隔了一天,雜誌社派來的兩個同事趕到了醫院,在他們的精心照顧下,齊修遠慢慢的康複。
三個月後,他已經恢複如初,順利出院,但他還是和同事說好,自己要先回重慶一趟,因為在那個城市還有一件事情未能了結。
他的同事駕駛著越野車一路向南,直奔最近的保山機場行進著。齊修遠安靜的坐在後座,眼睛愣愣地的看著窗外,窗外的景色既陌生又熟悉,那層疊如龍的山巒,那奔騰咆哮的江水,還有那滿眼蒼綠的森林灌木,變幻交替著徐徐向後移動著,木馬湖也隨著越野車的行進漸漸變遠,一個美好的夢也隨之破滅了,剩下的隻有心底的疑惑、回憶和感傷。

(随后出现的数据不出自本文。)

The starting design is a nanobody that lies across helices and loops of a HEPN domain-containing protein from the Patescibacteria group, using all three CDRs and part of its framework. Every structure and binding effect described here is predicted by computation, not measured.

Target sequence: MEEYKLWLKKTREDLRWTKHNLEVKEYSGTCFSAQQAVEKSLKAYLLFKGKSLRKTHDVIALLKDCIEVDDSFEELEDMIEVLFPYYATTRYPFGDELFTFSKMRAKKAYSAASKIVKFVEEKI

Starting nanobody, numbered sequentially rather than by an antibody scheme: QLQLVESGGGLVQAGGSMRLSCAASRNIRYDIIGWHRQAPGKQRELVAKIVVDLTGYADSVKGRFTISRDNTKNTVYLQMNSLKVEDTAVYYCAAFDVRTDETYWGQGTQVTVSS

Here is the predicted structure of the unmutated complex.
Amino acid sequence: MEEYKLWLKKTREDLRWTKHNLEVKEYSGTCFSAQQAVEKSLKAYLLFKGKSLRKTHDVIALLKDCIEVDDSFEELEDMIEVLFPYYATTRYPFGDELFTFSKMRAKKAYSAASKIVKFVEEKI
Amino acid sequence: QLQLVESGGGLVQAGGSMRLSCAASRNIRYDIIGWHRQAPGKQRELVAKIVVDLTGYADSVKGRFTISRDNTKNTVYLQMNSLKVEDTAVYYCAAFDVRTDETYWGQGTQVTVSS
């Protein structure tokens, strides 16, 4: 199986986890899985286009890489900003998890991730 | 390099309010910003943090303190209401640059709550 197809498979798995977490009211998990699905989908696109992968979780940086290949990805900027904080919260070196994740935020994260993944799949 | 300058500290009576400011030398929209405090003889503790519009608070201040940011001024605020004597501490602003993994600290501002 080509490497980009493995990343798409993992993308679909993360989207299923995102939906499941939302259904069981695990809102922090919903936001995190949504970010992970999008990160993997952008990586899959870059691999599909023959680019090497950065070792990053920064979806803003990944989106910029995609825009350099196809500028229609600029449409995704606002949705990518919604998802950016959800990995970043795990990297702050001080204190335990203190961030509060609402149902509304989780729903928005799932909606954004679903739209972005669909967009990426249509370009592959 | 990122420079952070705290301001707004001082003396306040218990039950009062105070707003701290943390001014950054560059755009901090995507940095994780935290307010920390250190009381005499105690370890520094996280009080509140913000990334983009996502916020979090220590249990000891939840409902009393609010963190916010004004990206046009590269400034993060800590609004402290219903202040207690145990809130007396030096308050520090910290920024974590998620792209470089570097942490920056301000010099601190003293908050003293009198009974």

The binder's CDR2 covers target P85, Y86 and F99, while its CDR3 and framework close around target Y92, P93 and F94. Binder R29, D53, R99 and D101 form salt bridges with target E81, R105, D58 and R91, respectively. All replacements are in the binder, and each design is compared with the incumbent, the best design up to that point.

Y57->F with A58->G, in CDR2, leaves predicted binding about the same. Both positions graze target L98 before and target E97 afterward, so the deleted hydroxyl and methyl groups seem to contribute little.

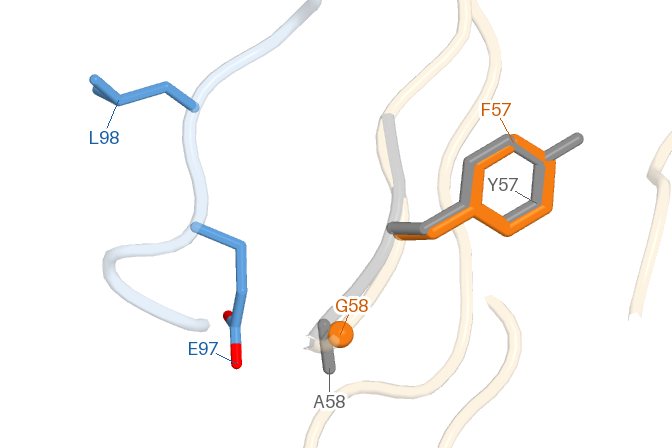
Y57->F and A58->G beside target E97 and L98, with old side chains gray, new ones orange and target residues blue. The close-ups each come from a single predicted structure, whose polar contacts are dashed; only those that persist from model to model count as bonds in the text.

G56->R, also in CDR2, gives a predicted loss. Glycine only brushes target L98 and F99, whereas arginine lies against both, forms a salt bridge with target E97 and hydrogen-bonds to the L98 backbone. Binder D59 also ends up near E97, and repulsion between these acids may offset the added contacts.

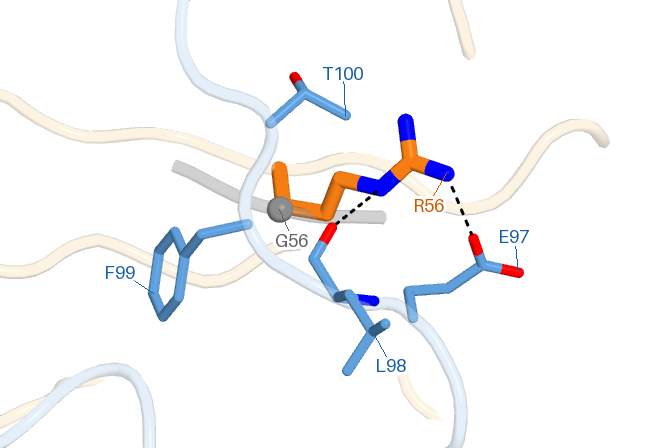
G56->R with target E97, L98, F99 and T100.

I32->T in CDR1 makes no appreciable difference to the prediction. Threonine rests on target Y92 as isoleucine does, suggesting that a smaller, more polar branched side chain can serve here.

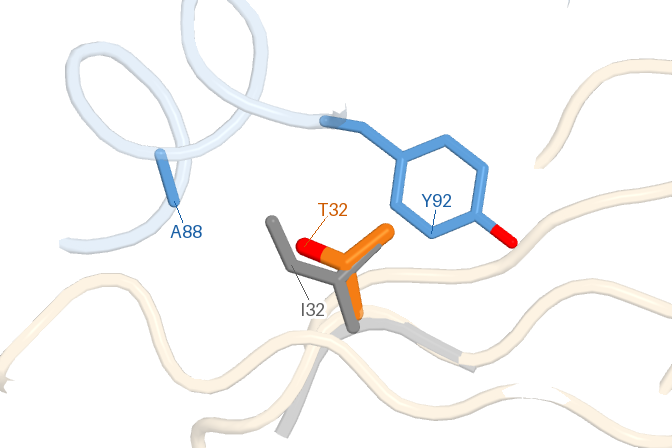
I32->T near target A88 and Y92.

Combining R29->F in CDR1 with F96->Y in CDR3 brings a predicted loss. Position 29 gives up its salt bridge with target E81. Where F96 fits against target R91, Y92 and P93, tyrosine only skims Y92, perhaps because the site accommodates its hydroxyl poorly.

他不想再去貢紮嘎村,因為他不想讓善良的者岩奶奶傷心難過,他不知道曼曼回到貢紮嘎村後會是如何講述自己的去向的,也許她會欺騙那些親人,說自己已經命喪芒央察湖。也許她會說,自己已經獨自離開,和她分開行走。
齊修遠知道,現在他自己能做的,就是不再去打擾那些善良人們的生活,他也知道,就算是自己回到貢紮嘎村,也不會把曼曼對自己痛下殺手的事告訴他們的。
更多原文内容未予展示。